<マーケットアイ>=突如人気化!含み資産関連 金融緩和と脱デフレで条件揃う(2)

 こうした〝含み資産関連〟物色のベースには、不動産セクターの見直しが条件となる。先週末21日には、主力銘柄のほとんどが売りに押される中で、逆行高で異彩を放ったのが不動産セクターだった。

 不動産は金融緩和により資金調達コストの低下や不動産価格の上昇という収益面でのメリットが大きいセクター。日銀が、20日の金融政策決定会合で資産買い入れ枠の10兆円の積み増し(総額101兆円)を決めたのに加え、「中長期的な物価安定のめど」について検討を行うことを表明するなど、安倍自民党総裁の主張する脱デフレに積極的に歩調合わせる姿勢をみせている。この脱デフレが地価の上昇、含み資産の増大につながるのではとの連想や思惑につながったようだ。

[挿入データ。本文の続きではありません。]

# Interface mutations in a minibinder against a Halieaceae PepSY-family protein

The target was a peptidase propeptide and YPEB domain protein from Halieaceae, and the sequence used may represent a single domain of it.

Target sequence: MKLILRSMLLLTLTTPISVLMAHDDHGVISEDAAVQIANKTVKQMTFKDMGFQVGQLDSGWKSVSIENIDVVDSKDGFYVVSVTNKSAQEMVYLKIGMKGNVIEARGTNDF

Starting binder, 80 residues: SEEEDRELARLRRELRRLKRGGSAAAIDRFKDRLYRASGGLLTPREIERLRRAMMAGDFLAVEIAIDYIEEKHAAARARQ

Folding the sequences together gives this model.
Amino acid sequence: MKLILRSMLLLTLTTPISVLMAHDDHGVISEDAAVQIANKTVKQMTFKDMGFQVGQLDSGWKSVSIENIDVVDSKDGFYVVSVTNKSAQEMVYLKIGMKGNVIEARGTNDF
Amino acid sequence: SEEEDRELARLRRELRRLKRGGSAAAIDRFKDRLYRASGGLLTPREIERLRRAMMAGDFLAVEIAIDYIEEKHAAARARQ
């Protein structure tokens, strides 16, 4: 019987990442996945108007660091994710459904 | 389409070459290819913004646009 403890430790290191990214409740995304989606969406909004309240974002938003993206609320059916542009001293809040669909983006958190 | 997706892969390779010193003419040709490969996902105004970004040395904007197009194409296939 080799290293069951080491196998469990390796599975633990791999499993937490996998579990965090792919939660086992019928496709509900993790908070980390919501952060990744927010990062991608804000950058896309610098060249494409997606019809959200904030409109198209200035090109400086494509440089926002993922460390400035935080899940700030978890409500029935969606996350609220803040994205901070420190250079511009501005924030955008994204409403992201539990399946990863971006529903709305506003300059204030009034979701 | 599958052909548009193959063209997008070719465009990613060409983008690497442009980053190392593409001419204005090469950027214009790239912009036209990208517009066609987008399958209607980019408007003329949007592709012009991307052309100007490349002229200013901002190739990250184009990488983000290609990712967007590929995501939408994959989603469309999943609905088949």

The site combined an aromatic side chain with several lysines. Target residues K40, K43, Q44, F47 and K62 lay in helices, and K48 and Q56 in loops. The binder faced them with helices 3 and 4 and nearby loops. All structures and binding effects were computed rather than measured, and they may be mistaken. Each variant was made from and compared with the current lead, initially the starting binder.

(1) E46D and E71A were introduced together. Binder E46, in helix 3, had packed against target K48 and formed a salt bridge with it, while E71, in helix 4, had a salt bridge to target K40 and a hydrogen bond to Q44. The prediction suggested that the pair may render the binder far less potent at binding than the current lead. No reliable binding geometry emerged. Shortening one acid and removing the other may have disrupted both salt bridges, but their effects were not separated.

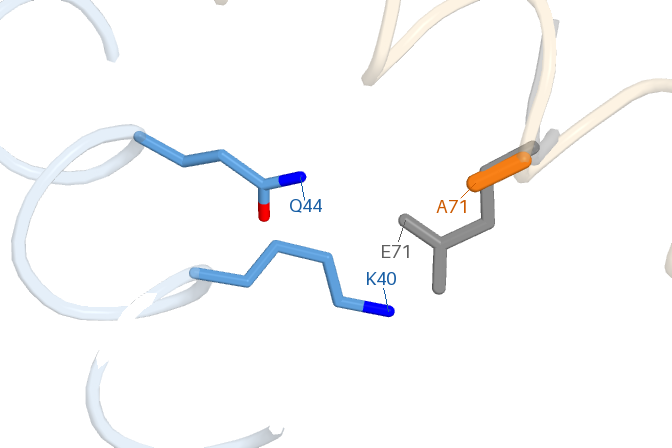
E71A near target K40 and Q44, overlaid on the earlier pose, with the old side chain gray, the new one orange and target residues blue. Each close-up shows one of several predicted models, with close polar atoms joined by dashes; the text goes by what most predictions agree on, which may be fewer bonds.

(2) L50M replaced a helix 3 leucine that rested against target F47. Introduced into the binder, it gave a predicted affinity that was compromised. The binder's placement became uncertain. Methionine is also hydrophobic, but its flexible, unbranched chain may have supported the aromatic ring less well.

 このほか、ジリ高傾向を継続し、きょう急動意をみせた藤田観光<9722.T>にも注目したい。300円台乗せ後も頑強な足取りをみせている。終値は、前週末比14円高い313円まで買われた。「椿山荘」、「太閤園」、「小涌園」を擁し、不動産業も展開している。1月1日からホテル椿山荘東京がオープンすることも注目。加えて、銀座、浅草の2店舗を保有する老舗百貨店の松屋<8237.T>は、先週後半から株価が動意をみせており、人気が先行していた点から注目したい。